Jeng K S, Sheen I S, Yang F S, Cheng S J, Ohta I
Department of Surgery, Mackay Memorial Hospital, Taipei, Taiwan, Republic of China.
Am J Gastroenterol. 1999 Dec;94(12):3507-12. doi: 10.1111/j.1572-0241.1999.01615.x.
We aimed to study the effect of the metallic modified Gianturco-Rosch Z-stent in the management of refractory intrahepatic long-segment biliary strictures with hepatolithiasis.
Six symptomatic patients with hepatolithiasis and coexisting intrahepatic long-segment biliary strictures, who failed to respond to the silastic external-internal biliary stenting, were selected. The metallic modified Gianturco-Rosch Z-stent was placed via percutaneous transhepatic cholangiography at the strictured site. Patients were followed regularly to evaluate for recurrence of cholangitis, stones, or strictures.

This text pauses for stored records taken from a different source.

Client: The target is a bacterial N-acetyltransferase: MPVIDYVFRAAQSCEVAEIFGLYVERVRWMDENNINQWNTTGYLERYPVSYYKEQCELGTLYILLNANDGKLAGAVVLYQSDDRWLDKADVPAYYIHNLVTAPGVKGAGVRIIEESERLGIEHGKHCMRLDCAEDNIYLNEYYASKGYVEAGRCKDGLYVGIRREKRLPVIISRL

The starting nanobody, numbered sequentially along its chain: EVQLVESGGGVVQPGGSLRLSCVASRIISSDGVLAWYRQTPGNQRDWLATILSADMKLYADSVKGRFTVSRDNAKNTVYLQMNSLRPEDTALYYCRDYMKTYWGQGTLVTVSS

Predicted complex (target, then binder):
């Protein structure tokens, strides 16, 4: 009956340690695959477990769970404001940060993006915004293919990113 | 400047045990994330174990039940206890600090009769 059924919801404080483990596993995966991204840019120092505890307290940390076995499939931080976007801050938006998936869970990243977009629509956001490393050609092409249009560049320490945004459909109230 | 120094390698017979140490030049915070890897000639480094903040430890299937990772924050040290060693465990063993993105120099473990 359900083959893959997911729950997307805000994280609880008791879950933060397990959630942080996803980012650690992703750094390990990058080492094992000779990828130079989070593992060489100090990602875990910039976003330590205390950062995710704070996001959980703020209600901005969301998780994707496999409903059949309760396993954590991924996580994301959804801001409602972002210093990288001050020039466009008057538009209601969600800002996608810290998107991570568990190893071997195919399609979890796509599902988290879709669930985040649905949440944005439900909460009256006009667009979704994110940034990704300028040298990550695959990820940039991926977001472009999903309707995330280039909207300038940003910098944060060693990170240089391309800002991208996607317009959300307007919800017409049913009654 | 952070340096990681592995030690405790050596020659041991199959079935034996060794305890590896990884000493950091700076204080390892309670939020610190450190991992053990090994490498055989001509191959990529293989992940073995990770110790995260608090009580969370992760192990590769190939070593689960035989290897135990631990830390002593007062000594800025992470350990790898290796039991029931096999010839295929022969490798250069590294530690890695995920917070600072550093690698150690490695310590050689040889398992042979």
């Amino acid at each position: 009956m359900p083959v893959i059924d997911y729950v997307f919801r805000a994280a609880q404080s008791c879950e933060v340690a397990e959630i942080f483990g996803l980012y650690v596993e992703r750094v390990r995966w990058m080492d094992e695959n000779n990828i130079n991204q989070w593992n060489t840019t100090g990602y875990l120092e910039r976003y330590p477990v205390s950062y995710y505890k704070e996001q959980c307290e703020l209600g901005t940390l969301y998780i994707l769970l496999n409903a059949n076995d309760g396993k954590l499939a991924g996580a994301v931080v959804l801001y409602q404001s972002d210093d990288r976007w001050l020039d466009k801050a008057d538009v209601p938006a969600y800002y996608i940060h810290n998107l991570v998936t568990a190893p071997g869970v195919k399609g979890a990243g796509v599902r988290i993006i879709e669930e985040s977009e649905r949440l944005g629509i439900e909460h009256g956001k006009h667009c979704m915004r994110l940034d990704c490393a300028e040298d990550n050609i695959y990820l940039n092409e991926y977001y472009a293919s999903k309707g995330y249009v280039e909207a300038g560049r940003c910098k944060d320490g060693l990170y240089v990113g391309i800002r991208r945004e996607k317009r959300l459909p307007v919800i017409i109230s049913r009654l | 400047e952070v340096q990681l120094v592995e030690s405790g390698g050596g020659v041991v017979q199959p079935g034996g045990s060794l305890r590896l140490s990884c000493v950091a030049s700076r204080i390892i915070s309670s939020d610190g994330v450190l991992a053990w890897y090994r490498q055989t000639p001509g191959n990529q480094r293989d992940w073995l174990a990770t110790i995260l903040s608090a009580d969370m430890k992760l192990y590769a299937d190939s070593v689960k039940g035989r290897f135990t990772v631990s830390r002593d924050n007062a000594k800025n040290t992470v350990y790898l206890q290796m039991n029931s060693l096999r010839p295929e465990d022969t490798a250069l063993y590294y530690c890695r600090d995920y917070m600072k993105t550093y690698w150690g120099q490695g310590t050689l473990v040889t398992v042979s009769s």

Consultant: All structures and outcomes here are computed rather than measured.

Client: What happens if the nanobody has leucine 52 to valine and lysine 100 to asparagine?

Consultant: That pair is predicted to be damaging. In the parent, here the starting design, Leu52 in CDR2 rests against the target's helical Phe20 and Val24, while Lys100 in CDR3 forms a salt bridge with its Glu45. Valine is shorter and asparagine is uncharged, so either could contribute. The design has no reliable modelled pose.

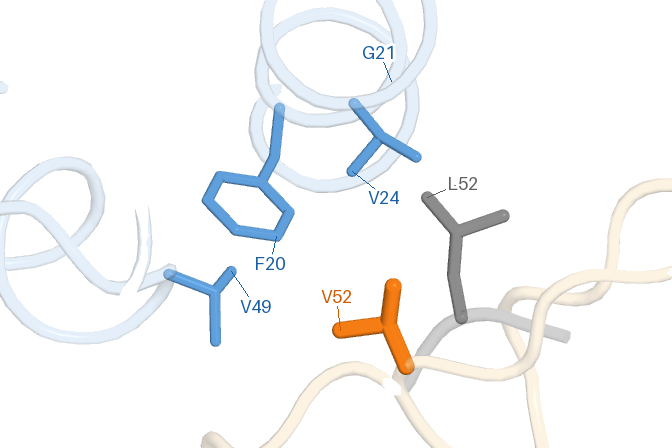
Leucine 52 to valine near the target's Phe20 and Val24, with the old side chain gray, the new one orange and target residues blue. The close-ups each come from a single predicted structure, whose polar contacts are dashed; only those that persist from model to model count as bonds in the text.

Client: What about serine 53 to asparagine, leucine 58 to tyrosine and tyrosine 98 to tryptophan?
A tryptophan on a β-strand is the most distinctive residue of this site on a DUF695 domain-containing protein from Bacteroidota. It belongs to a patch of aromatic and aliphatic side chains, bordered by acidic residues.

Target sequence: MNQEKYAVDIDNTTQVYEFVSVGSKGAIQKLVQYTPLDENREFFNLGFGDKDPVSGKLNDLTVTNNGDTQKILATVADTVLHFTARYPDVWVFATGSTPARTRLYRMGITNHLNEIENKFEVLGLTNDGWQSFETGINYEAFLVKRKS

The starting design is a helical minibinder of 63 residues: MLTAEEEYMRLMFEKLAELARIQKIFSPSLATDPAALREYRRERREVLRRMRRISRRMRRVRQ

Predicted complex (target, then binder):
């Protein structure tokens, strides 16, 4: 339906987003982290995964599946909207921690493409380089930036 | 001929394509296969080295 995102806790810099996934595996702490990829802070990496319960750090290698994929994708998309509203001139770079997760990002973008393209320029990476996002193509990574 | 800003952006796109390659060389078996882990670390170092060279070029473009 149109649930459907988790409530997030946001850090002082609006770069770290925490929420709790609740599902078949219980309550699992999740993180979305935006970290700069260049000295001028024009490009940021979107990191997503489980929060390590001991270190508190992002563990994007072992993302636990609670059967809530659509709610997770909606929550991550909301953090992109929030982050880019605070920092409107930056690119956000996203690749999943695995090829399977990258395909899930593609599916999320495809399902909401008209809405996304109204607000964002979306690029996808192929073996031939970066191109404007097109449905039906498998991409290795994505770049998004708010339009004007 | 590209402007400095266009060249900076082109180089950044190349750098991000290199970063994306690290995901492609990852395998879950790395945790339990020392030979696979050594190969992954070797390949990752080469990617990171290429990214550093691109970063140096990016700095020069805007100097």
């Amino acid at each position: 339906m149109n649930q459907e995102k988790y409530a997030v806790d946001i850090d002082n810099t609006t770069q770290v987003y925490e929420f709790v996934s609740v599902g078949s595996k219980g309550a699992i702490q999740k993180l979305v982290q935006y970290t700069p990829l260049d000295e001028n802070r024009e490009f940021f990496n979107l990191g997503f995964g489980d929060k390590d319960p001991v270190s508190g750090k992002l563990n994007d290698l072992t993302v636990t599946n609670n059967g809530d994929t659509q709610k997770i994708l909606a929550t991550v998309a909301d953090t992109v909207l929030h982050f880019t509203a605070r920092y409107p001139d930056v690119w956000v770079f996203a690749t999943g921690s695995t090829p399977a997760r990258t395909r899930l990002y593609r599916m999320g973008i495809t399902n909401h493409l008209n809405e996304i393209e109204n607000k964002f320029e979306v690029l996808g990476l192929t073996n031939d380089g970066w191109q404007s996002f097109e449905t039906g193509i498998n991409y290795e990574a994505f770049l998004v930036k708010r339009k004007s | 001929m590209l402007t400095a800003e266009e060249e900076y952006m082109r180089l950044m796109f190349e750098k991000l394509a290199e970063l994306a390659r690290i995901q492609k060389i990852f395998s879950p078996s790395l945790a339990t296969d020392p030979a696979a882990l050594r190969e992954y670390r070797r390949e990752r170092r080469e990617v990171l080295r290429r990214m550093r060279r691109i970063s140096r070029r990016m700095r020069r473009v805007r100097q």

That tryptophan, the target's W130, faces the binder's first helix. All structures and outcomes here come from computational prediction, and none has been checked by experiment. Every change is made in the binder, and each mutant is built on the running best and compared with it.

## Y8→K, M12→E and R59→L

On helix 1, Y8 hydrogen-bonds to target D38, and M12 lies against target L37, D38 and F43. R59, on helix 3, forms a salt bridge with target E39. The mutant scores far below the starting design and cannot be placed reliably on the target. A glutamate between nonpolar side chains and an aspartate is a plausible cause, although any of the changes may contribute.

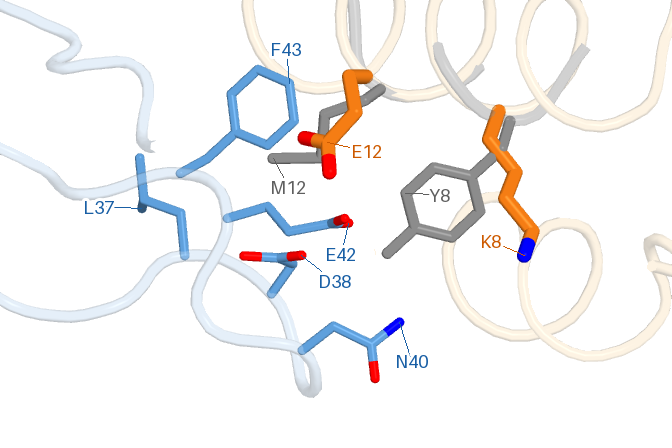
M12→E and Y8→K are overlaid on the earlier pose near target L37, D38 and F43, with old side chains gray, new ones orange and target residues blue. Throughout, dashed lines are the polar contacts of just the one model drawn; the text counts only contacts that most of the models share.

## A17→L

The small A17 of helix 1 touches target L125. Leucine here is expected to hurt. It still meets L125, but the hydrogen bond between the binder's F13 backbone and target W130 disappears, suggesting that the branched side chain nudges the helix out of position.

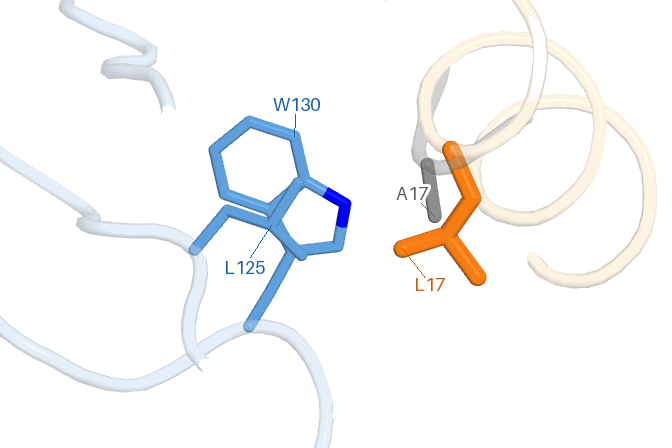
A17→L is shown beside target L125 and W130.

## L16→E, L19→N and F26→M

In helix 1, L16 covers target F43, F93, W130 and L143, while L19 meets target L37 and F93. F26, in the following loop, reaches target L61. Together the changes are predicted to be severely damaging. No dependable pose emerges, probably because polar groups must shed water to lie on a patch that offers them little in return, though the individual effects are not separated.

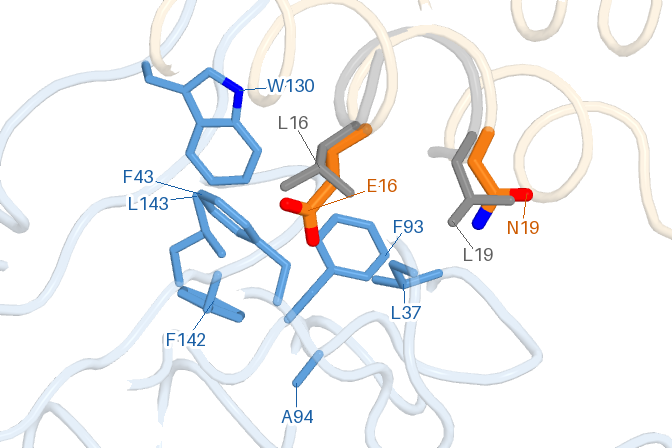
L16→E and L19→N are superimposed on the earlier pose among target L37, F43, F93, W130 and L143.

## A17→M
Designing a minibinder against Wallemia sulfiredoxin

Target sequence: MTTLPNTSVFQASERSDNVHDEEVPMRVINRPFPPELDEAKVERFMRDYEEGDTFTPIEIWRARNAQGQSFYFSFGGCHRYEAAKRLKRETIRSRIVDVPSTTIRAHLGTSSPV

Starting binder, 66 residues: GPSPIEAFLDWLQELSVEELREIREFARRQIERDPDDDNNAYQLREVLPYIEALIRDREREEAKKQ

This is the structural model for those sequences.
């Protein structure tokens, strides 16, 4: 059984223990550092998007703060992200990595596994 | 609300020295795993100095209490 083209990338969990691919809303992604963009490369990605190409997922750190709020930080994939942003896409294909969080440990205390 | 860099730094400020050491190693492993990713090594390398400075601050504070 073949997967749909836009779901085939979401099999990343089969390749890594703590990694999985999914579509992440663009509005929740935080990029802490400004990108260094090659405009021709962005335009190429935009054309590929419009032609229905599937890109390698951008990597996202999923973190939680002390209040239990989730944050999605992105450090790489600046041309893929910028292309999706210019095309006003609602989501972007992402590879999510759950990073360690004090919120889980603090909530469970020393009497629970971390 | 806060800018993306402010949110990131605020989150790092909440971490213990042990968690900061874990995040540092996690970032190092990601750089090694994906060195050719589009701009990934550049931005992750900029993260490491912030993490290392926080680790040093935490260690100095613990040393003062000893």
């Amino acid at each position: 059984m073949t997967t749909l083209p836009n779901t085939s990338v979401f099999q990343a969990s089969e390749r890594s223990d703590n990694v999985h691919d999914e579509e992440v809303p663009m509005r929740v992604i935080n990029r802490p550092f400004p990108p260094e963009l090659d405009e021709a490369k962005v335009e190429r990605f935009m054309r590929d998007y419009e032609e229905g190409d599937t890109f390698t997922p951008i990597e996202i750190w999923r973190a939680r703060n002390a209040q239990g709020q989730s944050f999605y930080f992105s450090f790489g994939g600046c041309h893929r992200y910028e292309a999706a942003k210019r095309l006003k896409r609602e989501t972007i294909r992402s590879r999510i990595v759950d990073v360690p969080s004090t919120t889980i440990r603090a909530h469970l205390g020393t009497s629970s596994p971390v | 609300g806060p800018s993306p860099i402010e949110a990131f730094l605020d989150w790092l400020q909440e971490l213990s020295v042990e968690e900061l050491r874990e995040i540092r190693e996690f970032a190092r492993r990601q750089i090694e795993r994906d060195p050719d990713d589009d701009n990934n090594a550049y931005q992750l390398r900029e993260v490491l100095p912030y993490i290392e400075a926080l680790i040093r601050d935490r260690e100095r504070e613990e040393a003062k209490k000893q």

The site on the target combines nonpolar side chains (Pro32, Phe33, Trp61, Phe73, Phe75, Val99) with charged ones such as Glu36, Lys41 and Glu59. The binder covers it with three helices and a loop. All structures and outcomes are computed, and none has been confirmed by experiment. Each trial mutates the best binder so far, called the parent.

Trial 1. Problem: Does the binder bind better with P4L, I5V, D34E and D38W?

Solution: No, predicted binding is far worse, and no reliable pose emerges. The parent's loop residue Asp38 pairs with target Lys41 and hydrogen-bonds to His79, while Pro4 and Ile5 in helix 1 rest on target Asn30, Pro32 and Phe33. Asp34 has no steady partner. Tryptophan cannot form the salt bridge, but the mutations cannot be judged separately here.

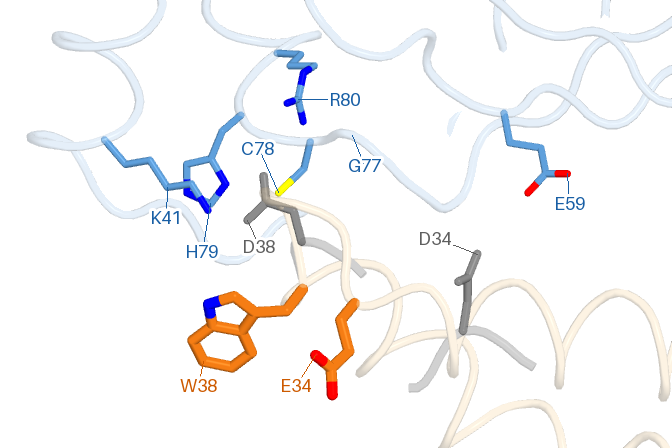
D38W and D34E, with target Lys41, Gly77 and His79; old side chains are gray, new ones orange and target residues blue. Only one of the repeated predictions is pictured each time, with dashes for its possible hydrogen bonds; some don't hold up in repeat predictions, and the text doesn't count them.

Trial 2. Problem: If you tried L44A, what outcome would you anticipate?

No complications were observed during the procedures. No recurrent strictures or formed calculi were found in these six patients during follow-up periods of 29 to 64 months. However, cholangitis and intrahepatic biliary muddy sludge occurred at 7 and 30 months in two patients after the placement of the metallic Z-stent. Percutaneous transhepatic cholangioscopy was used to clear sludge completely.
Our experience suggests that the metallic stent is a well-tolerated and promising alternative in the management of refractory intrahepatic long-segment biliary strictures with hepatolithiasis. Though biliary sludge may develop, it can be detected and cleared early. Repeated surgery can thus be avoided.